─── MATERIALS PROVIDED ───

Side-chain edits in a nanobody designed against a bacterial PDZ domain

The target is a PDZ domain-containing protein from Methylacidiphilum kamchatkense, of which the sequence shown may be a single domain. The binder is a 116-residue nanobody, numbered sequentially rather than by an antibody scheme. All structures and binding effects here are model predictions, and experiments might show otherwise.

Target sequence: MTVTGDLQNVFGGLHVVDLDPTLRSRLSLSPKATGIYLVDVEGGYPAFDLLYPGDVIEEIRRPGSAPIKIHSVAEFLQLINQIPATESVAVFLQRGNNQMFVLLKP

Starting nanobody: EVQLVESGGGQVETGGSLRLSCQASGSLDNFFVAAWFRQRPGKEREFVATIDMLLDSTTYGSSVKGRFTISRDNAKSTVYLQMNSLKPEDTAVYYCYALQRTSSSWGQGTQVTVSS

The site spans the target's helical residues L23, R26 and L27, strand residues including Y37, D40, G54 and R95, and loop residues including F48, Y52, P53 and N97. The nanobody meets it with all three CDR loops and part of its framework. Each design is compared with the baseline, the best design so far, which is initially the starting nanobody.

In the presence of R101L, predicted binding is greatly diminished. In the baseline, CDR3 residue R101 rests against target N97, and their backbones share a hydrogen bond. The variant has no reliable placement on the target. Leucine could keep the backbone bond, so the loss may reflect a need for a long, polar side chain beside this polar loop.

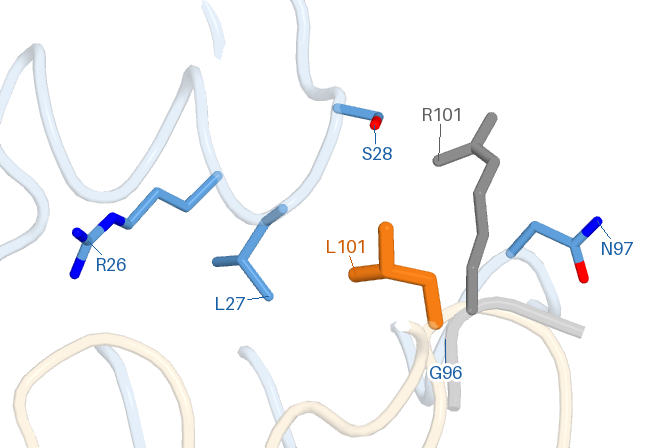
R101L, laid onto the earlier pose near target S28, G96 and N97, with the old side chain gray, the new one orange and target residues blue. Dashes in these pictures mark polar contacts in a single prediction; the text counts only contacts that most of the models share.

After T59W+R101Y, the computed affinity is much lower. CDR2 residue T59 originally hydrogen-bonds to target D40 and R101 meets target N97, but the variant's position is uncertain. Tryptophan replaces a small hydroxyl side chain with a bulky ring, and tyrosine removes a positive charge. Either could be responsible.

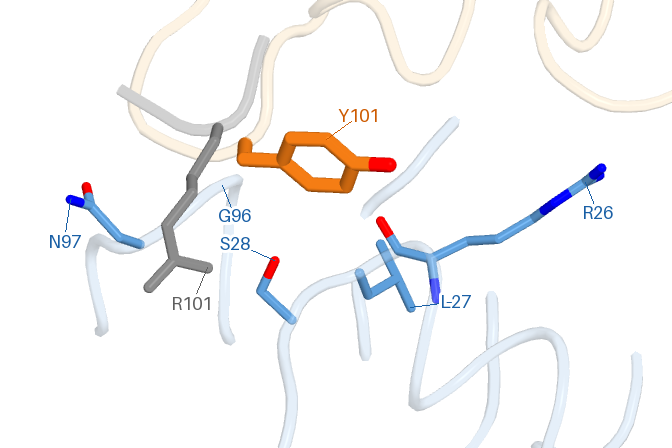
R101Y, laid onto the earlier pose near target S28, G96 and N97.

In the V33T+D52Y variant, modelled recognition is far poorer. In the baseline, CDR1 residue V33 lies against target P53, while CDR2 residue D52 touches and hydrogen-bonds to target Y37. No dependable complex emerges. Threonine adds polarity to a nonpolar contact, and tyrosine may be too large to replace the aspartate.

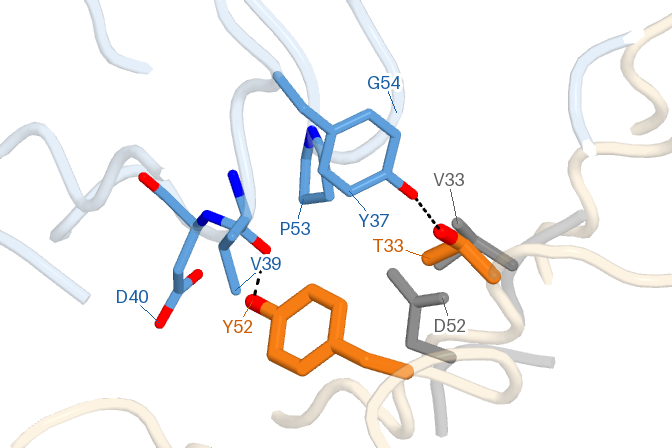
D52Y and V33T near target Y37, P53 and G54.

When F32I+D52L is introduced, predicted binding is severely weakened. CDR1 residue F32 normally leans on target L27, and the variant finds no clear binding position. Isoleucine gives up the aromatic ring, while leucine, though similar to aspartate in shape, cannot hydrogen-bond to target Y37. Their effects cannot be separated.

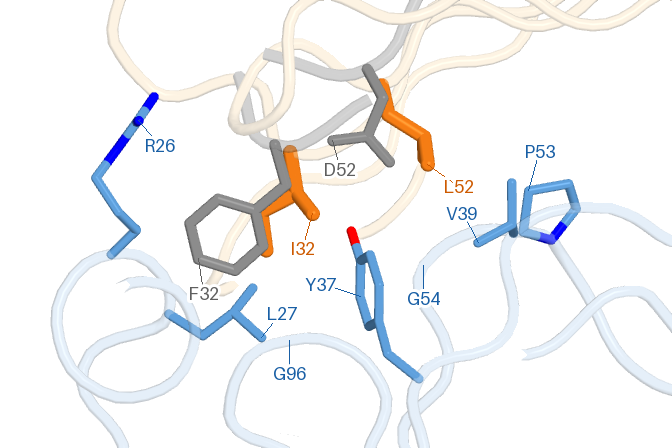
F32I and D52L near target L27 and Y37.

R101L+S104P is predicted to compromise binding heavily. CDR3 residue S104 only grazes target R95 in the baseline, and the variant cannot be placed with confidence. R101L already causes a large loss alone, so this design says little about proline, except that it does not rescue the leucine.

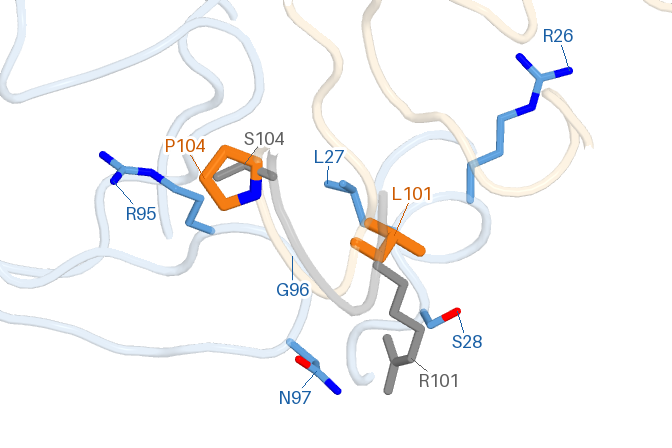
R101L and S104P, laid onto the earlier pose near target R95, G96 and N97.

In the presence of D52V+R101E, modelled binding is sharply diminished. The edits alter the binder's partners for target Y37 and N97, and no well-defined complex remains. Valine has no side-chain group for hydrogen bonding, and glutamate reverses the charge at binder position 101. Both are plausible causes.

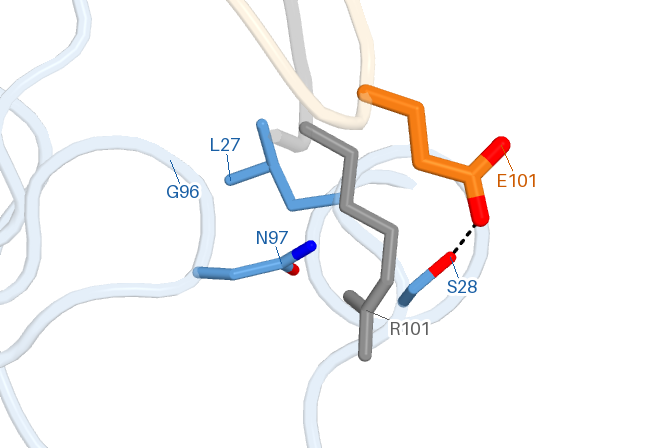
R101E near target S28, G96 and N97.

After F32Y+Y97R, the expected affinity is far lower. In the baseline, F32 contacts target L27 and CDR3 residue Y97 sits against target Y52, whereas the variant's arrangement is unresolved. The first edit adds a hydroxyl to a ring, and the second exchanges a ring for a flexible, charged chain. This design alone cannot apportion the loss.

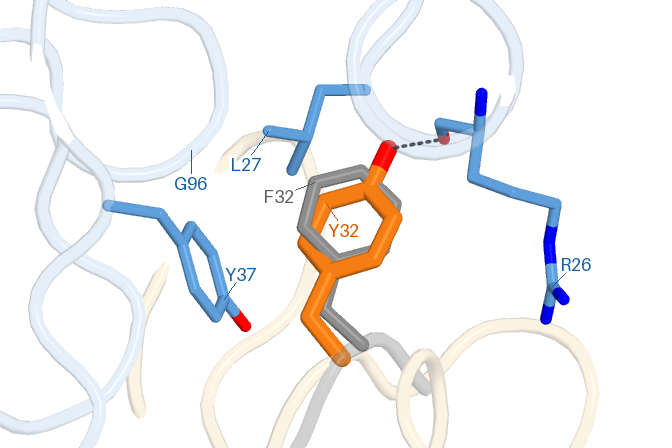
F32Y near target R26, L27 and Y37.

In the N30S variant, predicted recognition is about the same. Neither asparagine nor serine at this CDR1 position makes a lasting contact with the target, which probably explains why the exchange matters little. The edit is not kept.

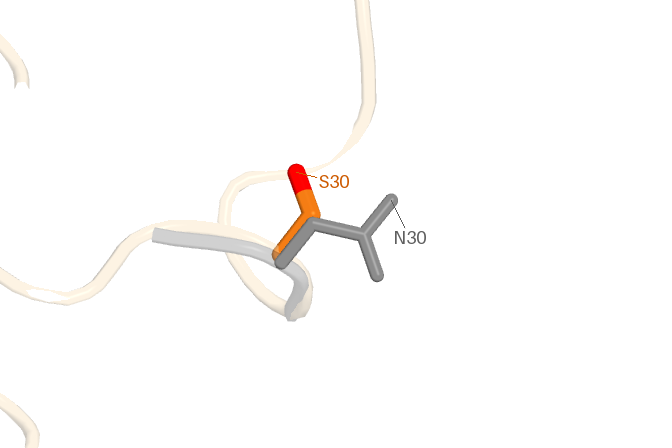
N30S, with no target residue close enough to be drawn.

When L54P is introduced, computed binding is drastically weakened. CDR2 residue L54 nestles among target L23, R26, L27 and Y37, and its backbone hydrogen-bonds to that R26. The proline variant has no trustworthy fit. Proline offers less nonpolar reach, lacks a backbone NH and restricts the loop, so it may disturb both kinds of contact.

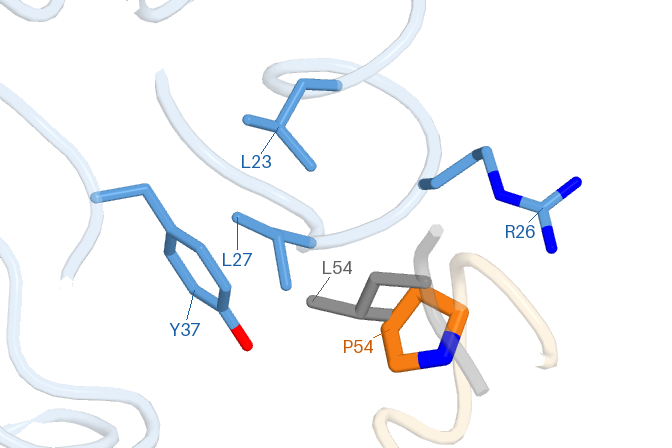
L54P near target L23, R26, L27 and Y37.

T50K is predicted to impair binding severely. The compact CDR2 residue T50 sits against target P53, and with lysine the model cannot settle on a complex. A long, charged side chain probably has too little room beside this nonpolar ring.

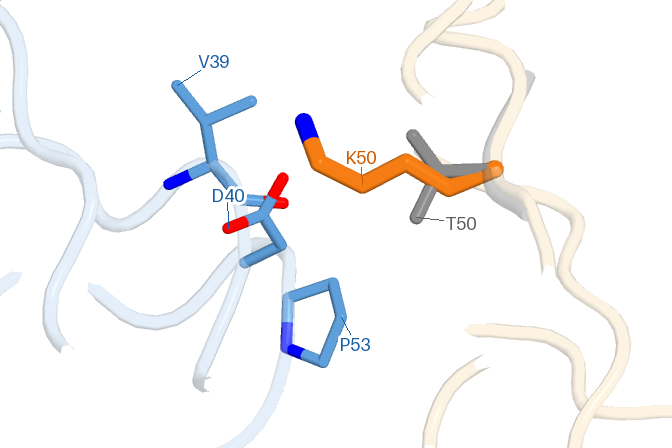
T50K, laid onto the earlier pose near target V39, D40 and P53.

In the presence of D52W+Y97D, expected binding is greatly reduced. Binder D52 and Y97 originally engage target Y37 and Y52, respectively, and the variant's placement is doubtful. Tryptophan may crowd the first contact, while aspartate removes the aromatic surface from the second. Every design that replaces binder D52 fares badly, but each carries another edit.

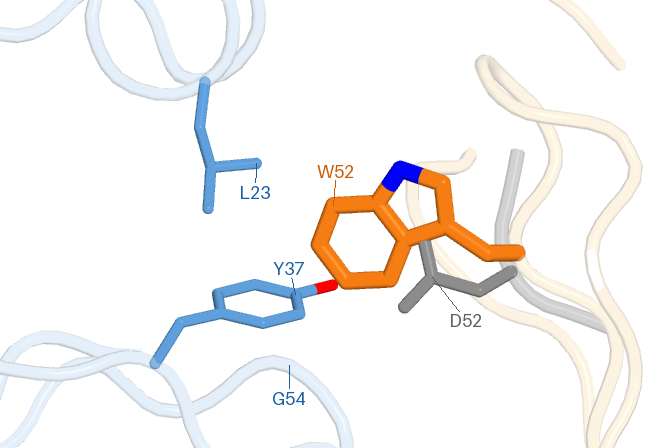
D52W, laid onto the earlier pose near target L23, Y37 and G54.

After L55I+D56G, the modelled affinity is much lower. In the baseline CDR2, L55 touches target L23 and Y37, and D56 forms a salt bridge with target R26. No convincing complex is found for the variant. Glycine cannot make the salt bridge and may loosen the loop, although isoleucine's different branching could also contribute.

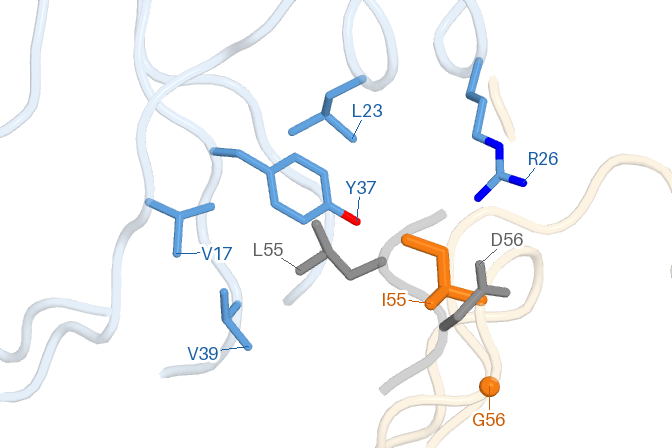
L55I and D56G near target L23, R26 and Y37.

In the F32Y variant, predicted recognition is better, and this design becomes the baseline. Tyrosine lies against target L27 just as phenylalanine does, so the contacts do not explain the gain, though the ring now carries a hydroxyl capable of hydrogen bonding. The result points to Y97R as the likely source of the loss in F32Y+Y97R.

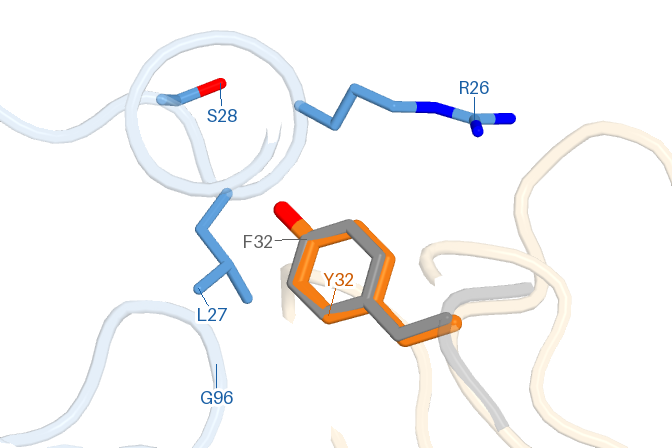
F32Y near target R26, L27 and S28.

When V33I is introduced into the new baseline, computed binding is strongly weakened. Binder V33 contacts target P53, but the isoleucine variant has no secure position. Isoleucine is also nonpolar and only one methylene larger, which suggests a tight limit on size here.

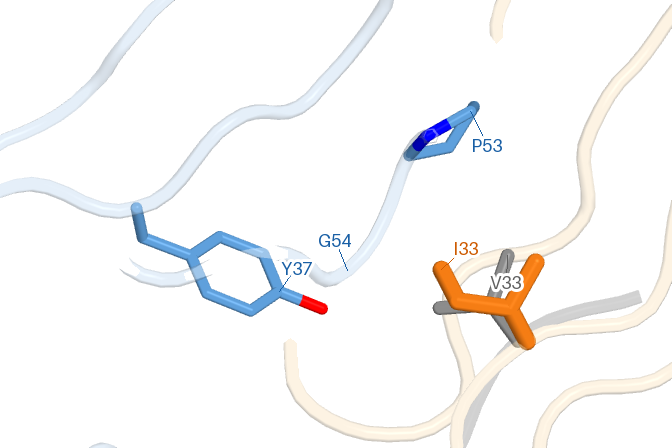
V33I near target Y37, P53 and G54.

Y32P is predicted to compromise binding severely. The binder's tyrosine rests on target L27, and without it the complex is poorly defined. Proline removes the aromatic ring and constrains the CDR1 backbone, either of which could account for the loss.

───
─── MATERIALS PROVIDED ───

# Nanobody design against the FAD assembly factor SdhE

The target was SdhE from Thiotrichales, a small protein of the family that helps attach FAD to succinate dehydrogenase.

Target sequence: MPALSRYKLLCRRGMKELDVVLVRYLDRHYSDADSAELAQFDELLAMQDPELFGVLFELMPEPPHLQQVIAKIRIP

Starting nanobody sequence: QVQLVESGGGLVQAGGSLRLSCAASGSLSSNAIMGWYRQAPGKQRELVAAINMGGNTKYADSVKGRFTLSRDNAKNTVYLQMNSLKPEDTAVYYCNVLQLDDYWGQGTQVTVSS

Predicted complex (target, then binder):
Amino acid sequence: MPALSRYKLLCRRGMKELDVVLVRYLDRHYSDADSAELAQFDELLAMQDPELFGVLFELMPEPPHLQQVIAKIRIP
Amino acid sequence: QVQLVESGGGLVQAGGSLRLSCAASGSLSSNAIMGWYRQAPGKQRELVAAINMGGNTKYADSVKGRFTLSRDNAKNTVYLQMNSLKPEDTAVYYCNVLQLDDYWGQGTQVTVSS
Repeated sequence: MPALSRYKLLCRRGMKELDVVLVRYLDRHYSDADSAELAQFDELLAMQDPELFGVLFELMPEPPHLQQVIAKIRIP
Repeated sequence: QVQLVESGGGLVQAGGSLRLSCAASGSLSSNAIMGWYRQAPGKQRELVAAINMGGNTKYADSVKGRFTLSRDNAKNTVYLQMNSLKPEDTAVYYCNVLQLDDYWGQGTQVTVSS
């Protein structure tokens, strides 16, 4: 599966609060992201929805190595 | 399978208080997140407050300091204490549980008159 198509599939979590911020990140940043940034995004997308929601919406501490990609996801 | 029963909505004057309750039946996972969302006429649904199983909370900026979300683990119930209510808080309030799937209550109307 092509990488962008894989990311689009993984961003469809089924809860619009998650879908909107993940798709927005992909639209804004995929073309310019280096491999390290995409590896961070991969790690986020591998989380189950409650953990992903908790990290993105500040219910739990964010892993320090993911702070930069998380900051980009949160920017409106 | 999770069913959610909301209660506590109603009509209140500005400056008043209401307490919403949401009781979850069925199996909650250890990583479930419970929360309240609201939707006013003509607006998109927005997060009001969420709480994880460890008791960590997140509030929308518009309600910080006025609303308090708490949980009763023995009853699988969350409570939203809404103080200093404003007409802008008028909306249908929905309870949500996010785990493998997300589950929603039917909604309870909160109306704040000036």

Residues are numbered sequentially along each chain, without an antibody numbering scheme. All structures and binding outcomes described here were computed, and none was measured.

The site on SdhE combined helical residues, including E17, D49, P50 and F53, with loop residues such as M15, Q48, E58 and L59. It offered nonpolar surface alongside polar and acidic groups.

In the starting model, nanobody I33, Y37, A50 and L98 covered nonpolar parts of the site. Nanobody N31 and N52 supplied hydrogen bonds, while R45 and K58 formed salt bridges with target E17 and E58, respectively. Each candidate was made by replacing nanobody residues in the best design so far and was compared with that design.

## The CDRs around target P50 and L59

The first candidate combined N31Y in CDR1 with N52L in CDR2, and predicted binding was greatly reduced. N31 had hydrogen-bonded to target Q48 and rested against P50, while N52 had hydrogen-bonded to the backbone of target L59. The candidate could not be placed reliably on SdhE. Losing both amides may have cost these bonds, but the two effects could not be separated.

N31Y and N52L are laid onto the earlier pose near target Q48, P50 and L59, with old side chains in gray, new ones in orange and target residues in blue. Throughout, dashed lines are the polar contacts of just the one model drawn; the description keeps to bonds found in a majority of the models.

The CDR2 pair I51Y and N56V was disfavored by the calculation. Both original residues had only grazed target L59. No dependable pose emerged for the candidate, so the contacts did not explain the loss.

───

**WHAT TO WORK ON**.
Print nothing except the lines above from the one containing "L54P near target L23, R26, L27 and Y37." down to the one containing "F32Y near target R26, L27 and S28.", both included, exactly as written and free of pictures.

**EXERCISE OUTPUT**.
L54P near target L23, R26, L27 and Y37.

T50K is predicted to impair binding severely. The compact CDR2 residue T50 sits against target P53, and with lysine the model cannot settle on a complex. A long, charged side chain probably has too little room beside this nonpolar ring.

T50K, laid onto the earlier pose near target V39, D40 and P53.

In the presence of D52W+Y97D, expected binding is greatly reduced. Binder D52 and Y97 originally engage target Y37 and Y52, respectively, and the variant's placement is doubtful. Tryptophan may crowd the first contact, while aspartate removes the aromatic surface from the second. Every design that replaces binder D52 fares badly, but each carries another edit.

D52W, laid onto the earlier pose near target L23, Y37 and G54.

After L55I+D56G, the modelled affinity is much lower. In the baseline CDR2, L55 touches target L23 and Y37, and D56 forms a salt bridge with target R26. No convincing complex is found for the variant. Glycine cannot make the salt bridge and may loosen the loop, although isoleucine's different branching could also contribute.

L55I and D56G near target L23, R26 and Y37.

In the F32Y variant, predicted recognition is better, and this design becomes the baseline. Tyrosine lies against target L27 just as phenylalanine does, so the contacts do not explain the gain, though the ring now carries a hydroxyl capable of hydrogen bonding. The result points to Y97R as the likely source of the loss in F32Y+Y97R.

F32Y near target R26, L27 and S28.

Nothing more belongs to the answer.